Weekly Residuum 177 -november 2003 B
© foto en tekst Koen Nieuwendijk



De schilderijen van Holbein maakten wat los. Argeloos reisde ik naar het Mauritshuis. Zoals gewoonlijk raas ik eerst kris kras door de zalen, inventariseer wat ik het beste vind, keer terug op mijn schreden, en loop, als de drukte dat toestaat, wat langzamer weer dezelfde route. Ik pendel soms meerdere malen tussen twee schilderijen heen en weer, excuses mompelend voor de botsingen die ik veroorzaak. Ik verbaas mij over de contradictie van Anna van Kleef, wier geschilderde beeltenis zo mooi is, dat Hendrik VIII walgde van de werkelijkheid. Ik denk mij in dat Holbein bij mij exposeert, en zoek de sterke, maar ook de zwakke punten in zijn werk, zie hem modderen in sommige achtergronden, die sowieso meestal plat zijn. Niet dat dat wat uitmaakt voor mijn bewondering, maar het geeft ruimte voor de menselijke maat, omdat een genie bij tijd en wijle ook niet weet hoe het verder moet.

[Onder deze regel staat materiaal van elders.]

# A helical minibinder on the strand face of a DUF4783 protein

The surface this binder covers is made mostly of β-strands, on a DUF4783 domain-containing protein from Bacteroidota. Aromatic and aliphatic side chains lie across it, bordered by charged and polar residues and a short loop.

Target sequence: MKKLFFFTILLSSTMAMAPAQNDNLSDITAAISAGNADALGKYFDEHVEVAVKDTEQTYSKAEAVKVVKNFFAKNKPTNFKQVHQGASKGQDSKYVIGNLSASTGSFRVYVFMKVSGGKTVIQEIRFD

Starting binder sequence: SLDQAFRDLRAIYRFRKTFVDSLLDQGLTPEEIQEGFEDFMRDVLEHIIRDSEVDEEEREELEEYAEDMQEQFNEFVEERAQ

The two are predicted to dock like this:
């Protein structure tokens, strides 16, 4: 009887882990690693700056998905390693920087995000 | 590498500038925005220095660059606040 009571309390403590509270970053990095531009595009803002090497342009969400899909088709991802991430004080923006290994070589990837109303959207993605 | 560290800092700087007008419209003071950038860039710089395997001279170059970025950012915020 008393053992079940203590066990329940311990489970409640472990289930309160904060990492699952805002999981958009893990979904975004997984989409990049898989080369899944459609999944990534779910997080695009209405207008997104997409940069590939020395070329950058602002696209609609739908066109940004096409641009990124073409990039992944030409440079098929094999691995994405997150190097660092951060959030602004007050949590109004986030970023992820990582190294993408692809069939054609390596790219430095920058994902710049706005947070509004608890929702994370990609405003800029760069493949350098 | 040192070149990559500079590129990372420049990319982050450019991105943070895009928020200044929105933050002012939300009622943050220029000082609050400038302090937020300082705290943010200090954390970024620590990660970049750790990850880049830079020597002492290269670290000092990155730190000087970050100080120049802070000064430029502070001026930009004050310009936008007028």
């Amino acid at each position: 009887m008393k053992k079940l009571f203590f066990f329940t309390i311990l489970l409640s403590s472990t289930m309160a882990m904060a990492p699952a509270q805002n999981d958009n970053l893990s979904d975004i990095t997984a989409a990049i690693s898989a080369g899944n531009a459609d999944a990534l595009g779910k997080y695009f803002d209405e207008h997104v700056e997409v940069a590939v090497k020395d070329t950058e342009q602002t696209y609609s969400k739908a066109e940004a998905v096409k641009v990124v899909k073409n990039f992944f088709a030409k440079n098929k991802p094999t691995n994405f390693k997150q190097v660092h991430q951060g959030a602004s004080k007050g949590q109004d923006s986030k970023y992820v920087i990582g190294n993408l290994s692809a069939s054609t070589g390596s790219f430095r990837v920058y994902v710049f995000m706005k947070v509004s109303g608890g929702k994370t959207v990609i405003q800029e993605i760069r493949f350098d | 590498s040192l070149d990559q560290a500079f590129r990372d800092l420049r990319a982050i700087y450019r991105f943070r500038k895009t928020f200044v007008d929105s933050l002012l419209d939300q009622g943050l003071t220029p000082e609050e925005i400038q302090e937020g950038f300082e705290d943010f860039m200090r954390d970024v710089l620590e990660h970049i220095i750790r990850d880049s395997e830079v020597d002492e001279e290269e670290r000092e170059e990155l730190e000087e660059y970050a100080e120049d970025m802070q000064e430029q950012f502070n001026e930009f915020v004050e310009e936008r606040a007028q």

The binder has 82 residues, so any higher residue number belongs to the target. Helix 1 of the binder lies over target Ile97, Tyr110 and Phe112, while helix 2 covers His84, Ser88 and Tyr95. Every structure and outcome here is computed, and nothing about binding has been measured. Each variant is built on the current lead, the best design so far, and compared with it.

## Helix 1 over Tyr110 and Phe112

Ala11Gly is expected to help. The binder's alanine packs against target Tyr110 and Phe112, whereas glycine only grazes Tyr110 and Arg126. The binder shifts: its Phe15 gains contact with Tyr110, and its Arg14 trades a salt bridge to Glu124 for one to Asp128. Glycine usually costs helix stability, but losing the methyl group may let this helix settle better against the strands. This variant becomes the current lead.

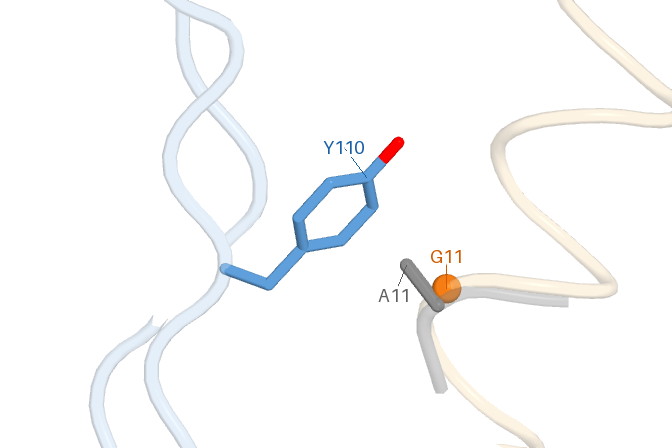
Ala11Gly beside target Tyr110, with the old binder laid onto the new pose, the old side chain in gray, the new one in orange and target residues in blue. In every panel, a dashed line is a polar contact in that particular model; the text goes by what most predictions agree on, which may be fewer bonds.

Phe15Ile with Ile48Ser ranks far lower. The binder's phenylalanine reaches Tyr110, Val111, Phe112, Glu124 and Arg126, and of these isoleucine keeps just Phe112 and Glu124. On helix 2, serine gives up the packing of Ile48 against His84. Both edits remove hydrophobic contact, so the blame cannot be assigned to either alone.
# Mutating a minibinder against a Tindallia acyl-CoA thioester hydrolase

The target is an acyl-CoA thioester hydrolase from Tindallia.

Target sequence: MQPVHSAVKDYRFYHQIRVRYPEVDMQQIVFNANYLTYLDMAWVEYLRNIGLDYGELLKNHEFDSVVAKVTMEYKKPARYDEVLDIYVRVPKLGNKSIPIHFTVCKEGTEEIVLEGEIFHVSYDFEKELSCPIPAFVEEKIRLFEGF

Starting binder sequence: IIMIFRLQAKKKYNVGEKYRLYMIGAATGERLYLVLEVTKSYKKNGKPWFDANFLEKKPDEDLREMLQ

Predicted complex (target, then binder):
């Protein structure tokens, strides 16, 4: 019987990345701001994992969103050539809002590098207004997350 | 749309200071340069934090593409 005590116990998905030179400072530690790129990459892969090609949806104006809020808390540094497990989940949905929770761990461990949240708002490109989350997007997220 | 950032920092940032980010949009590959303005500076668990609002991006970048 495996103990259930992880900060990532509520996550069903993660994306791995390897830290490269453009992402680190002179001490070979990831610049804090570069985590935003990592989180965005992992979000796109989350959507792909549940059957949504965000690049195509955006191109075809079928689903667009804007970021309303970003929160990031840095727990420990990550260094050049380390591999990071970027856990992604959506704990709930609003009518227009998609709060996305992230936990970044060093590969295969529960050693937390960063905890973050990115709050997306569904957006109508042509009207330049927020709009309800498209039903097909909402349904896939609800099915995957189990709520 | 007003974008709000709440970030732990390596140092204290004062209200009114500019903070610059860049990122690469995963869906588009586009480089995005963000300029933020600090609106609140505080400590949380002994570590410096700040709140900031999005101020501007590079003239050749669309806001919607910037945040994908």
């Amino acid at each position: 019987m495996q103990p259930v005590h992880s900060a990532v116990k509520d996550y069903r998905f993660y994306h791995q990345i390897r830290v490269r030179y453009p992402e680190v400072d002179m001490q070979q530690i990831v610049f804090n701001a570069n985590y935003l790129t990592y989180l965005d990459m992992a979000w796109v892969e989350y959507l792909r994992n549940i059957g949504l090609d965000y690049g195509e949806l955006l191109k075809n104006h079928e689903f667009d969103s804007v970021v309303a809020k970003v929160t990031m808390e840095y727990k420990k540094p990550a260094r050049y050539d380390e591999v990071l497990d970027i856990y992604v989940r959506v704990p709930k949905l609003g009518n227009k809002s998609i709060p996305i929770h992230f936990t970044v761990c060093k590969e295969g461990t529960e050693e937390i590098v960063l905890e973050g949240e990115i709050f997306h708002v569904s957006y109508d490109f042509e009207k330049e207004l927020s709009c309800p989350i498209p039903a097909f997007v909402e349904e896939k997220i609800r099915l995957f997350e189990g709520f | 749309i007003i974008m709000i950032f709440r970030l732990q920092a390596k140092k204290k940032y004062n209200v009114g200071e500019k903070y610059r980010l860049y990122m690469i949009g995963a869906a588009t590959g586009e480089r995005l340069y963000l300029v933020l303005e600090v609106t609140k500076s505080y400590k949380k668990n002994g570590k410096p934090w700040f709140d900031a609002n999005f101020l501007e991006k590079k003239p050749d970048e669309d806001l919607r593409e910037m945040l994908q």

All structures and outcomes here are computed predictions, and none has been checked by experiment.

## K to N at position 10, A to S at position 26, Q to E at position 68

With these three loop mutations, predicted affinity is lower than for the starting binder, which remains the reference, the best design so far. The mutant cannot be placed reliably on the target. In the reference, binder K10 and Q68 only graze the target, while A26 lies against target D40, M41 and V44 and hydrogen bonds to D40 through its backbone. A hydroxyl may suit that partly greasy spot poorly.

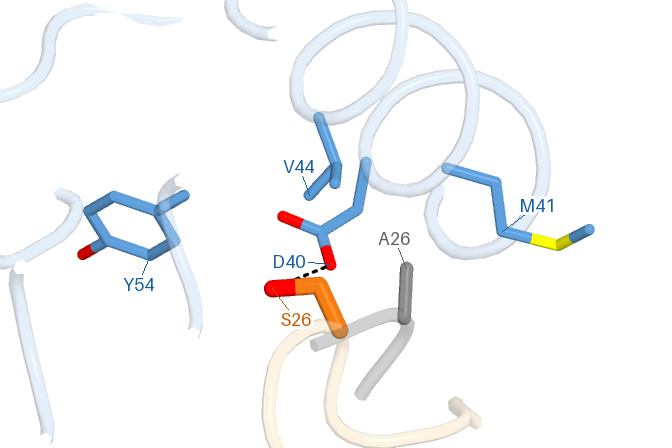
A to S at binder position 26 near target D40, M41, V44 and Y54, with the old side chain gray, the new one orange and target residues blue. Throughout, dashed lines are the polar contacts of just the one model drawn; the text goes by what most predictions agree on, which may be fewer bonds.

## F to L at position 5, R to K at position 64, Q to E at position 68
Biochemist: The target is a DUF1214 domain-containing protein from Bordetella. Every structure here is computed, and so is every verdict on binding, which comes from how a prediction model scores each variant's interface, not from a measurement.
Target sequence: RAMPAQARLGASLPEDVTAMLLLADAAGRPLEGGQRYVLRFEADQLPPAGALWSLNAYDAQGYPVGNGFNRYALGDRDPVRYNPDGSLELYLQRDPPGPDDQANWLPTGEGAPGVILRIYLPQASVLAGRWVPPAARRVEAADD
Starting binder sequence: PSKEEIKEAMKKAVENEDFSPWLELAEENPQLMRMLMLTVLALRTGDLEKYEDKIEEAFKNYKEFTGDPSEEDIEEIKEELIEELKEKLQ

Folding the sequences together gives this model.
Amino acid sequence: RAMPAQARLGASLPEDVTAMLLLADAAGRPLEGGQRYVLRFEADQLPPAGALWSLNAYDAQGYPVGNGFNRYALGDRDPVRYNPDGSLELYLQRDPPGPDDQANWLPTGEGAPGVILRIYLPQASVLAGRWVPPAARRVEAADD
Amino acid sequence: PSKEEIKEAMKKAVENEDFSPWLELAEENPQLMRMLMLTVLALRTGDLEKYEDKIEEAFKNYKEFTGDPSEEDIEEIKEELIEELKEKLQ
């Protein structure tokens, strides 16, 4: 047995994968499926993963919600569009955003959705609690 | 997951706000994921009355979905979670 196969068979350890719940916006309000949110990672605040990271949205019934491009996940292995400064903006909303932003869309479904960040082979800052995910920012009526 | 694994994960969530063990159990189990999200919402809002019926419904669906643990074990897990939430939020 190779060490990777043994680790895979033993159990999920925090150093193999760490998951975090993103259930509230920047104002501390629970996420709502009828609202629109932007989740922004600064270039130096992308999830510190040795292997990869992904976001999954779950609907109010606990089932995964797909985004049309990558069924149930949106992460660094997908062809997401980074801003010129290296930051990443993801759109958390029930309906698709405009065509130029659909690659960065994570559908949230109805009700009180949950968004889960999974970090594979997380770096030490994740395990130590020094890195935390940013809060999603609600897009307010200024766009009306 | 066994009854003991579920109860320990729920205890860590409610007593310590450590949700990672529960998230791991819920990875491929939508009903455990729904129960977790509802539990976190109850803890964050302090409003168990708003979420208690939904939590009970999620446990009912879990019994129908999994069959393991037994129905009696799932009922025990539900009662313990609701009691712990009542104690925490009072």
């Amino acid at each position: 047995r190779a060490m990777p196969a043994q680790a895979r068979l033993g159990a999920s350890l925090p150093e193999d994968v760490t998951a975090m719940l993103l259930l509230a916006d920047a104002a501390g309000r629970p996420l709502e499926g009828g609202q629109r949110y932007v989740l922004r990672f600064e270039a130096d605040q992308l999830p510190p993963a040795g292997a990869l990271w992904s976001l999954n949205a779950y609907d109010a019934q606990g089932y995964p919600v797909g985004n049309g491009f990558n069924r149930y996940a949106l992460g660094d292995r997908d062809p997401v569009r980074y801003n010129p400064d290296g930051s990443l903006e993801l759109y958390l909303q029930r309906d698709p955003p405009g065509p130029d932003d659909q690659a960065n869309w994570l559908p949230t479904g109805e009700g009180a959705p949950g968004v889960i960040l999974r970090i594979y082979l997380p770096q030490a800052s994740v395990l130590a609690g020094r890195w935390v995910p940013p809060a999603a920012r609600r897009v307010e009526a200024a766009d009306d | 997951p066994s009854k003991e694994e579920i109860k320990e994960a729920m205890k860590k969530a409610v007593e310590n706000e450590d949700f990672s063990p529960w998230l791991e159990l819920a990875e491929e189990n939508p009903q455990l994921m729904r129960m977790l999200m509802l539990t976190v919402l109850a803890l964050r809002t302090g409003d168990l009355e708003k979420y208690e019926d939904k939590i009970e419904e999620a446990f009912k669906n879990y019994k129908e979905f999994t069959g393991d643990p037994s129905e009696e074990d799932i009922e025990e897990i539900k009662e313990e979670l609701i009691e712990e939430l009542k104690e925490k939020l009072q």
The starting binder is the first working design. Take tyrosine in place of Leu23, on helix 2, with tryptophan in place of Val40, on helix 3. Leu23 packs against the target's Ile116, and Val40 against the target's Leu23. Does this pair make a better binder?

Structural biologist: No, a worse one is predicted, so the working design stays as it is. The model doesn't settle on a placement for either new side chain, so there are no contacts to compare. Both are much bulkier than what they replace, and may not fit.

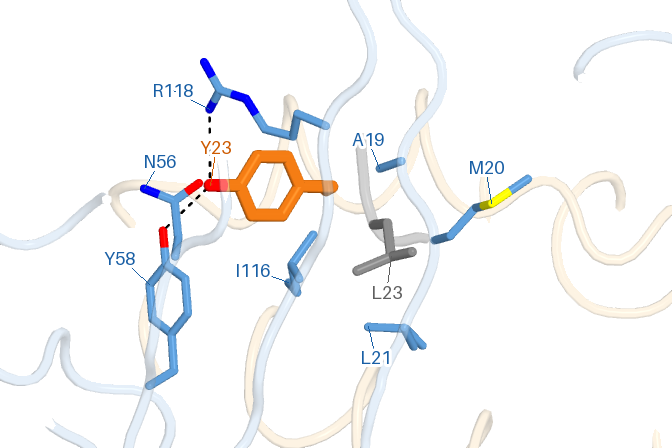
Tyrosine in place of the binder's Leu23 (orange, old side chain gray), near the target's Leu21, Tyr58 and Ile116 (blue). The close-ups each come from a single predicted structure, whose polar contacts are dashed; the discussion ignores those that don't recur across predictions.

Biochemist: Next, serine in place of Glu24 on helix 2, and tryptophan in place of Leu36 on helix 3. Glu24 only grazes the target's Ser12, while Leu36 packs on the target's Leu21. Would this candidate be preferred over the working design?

Mischien kwam het omdat Holbein in de 15e eeuw is geboren, dat mij een artikel door het hoofd speelde over kastelen, waar het vroeger een stinkende smeerboel bleek te zijn, met als toppunt van ad hoc-beleid de braakgaten in de buitenmuur. Dat ik daarna met een bekende over de stugge verwerkbaarheid van tempera sprak, door Holbein schijnbaar moeiteloos naar zijn hand gezet, is volkomen toevallig, maar, opperde ik, als die eitempera nu wat heeft staan rotten, zou het smeren dan niet een stuk makkelijker gaan? Maar die stank, die is niet te harden, was de reactie, en mijn gedachten maakten een sprongetje. Dat moet toen amper zijn opgevallen, temidden van die stinkende bende!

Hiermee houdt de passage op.